O voto da Medida Provisória do Frete Mínimo foi cancelado nesta terça-feira (16) pela comissão mista responsável. A votação estava prevista para ocorrer na reunião do colegiado, mas foi anulada pelo vice-presidente Paulo Pimenta (PT-RS). O relator Zé Trovão (PL-SC) afirmou que, se a MP caducar, caminhoneiros podem realizar greve nacional.

Trovão leu o relatório na segunda-feira (15) e estava em reunião com o governo quando teve a confirmação do cancelamento. O parlamentar afirma que não houve justificativa para a decisão e mantém que o texto original deve permanecer para votação caso haja nova sessão.

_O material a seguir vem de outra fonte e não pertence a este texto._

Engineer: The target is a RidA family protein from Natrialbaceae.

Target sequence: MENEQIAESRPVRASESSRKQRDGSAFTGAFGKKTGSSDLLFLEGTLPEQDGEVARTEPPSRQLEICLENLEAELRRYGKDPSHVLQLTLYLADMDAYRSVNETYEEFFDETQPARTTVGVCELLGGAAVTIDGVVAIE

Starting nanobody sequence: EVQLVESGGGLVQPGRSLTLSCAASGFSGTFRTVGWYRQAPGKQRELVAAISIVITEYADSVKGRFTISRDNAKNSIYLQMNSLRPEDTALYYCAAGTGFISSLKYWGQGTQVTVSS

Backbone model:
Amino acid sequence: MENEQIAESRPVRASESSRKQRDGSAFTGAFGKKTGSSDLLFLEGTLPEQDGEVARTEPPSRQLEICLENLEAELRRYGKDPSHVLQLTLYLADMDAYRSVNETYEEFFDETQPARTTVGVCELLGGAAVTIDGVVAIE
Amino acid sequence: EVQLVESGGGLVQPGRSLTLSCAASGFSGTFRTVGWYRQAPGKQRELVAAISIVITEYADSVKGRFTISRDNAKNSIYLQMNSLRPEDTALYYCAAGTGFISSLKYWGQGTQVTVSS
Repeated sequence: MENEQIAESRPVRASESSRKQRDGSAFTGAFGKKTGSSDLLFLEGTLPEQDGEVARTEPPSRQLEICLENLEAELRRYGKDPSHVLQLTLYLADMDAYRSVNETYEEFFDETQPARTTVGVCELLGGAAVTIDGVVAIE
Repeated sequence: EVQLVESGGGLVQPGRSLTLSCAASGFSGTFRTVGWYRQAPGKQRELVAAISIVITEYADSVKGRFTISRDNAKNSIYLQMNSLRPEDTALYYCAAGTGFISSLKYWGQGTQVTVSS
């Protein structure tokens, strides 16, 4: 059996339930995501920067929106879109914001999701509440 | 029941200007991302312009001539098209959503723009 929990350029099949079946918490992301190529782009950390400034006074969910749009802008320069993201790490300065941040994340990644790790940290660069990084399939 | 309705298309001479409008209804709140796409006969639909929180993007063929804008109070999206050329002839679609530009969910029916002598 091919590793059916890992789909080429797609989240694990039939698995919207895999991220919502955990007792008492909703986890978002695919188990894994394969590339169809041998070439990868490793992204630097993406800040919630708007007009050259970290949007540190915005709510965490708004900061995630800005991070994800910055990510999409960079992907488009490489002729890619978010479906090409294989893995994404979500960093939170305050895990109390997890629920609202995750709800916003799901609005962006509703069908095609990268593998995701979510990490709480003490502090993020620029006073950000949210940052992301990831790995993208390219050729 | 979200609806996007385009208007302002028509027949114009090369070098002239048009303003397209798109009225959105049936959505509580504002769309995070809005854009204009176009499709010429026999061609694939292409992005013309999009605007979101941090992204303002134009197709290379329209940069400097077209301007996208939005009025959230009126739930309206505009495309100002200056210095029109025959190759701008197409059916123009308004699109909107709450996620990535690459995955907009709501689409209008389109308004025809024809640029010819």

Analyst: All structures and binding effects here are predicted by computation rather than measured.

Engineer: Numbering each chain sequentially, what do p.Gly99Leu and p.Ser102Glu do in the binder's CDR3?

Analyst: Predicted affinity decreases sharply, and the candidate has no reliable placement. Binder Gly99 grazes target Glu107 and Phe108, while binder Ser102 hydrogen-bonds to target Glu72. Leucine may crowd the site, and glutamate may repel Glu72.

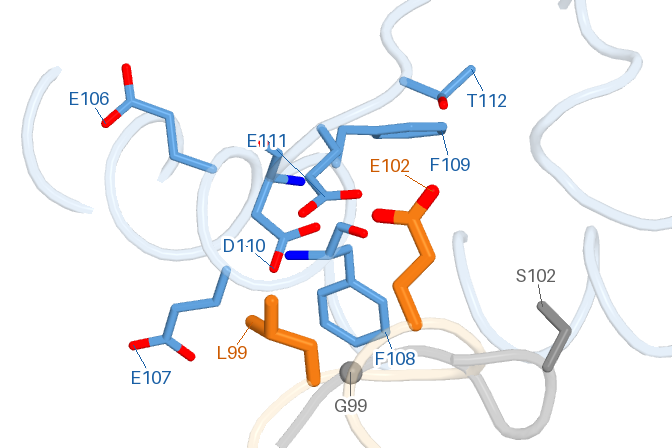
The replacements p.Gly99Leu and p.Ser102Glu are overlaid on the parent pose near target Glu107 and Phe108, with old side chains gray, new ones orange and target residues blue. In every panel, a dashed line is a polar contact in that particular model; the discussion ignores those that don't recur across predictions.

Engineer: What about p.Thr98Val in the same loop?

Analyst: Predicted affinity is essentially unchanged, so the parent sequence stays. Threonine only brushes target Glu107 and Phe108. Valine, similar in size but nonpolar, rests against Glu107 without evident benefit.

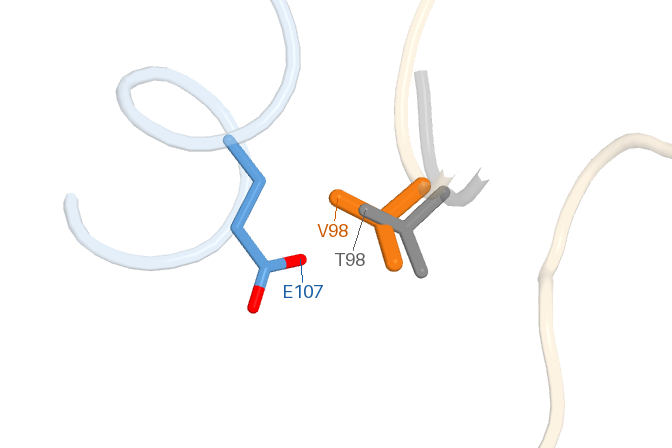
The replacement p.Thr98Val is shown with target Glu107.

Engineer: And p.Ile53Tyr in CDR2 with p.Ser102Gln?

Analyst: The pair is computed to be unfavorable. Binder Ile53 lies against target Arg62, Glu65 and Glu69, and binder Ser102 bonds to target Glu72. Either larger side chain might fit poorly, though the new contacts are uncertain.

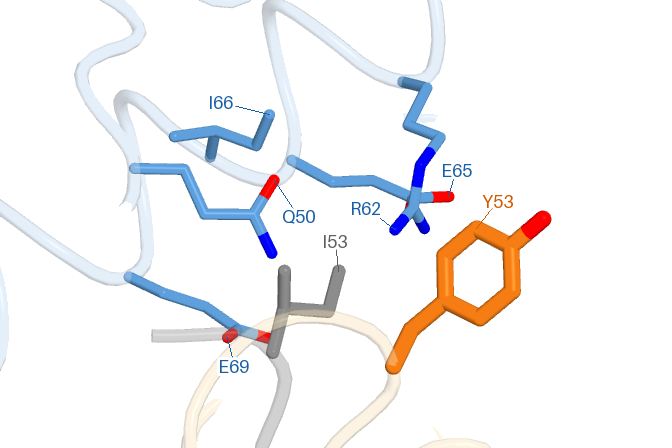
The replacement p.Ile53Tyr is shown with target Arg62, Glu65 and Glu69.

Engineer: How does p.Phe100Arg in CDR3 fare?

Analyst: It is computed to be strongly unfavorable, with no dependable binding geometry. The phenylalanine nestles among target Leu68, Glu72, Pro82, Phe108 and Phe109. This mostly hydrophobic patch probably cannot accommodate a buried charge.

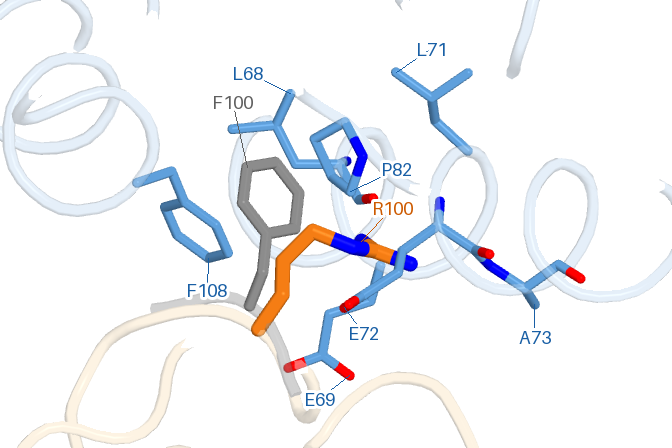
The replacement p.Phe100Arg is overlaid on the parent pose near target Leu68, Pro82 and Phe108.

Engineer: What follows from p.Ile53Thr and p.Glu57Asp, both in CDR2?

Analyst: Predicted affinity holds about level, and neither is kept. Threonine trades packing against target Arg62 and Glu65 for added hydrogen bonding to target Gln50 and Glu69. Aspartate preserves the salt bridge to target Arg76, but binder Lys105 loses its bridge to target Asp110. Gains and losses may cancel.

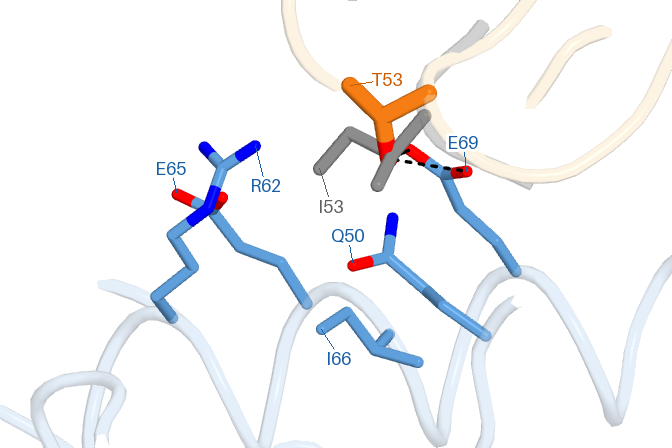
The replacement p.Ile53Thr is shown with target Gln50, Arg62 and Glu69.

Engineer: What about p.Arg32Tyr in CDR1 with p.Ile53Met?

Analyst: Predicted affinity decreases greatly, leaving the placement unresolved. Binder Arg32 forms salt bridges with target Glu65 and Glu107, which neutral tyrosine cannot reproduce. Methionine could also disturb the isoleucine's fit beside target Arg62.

Segundo o relator, o texto depende de ajustes com o Planalto, mas, conforme ele, todos os acordos estão desfeitos desde a decisão de cancelar a reunião. A Assembleia enfrenta o risco de a MP perder vigência em 16 de julho, conforme publicado no Diário Oficial da União.

Situação atual

Em entrevista, Trovão ressaltou que, se não houver votação a tempo, o Executivo terá dificuldades para evitar paralisações. Ele disse que, sem votação, o governo precisaria apresentar um novo resultado para evitar impactos no transporte de cargas.

O relator manteve que o acordo com o governo envolvia retirada de tributos da MP. Segundo ele,, independentemente de quando haja nova reunião, não haverá retorno aos pontos acordados. Paulo Pimenta não comentou publicamente sobre o cancelamento.

Pontos-chave do texto

A MP pretende impedir fretes abaixo dos valores da ANTT e introduz regras de aplicação de sanções. O relatório veda multas de até 10 milhões, propondo a cobrança proporcional ao diferencial entre o valor pago e o piso mínimo. Também amplia infrações qualificadas.

O documento estabelece pagamento do frete em até 30 dias, com condições específicas para transportadores autônomos. Custa 70% antecipado e restante em até três dias, segundo o parecer apresentado.

Outra modificação permite à ANTT criar pisos mínimos diferenciados conforme as características da operação, como tipo de carga ou necessidade de equipamentos especiais. O texto mantém, entretanto, o piso mínimo nacional como referência.

O relatório prevê ainda que percentuais de contratação de transportadores autônomos passem de 14% para 30% em operações, e transforma multas anteriores em advertências. Um ponto sensível é a questão de anistia para caminhoneiros envolvidos em protestos de dezembro de 2022.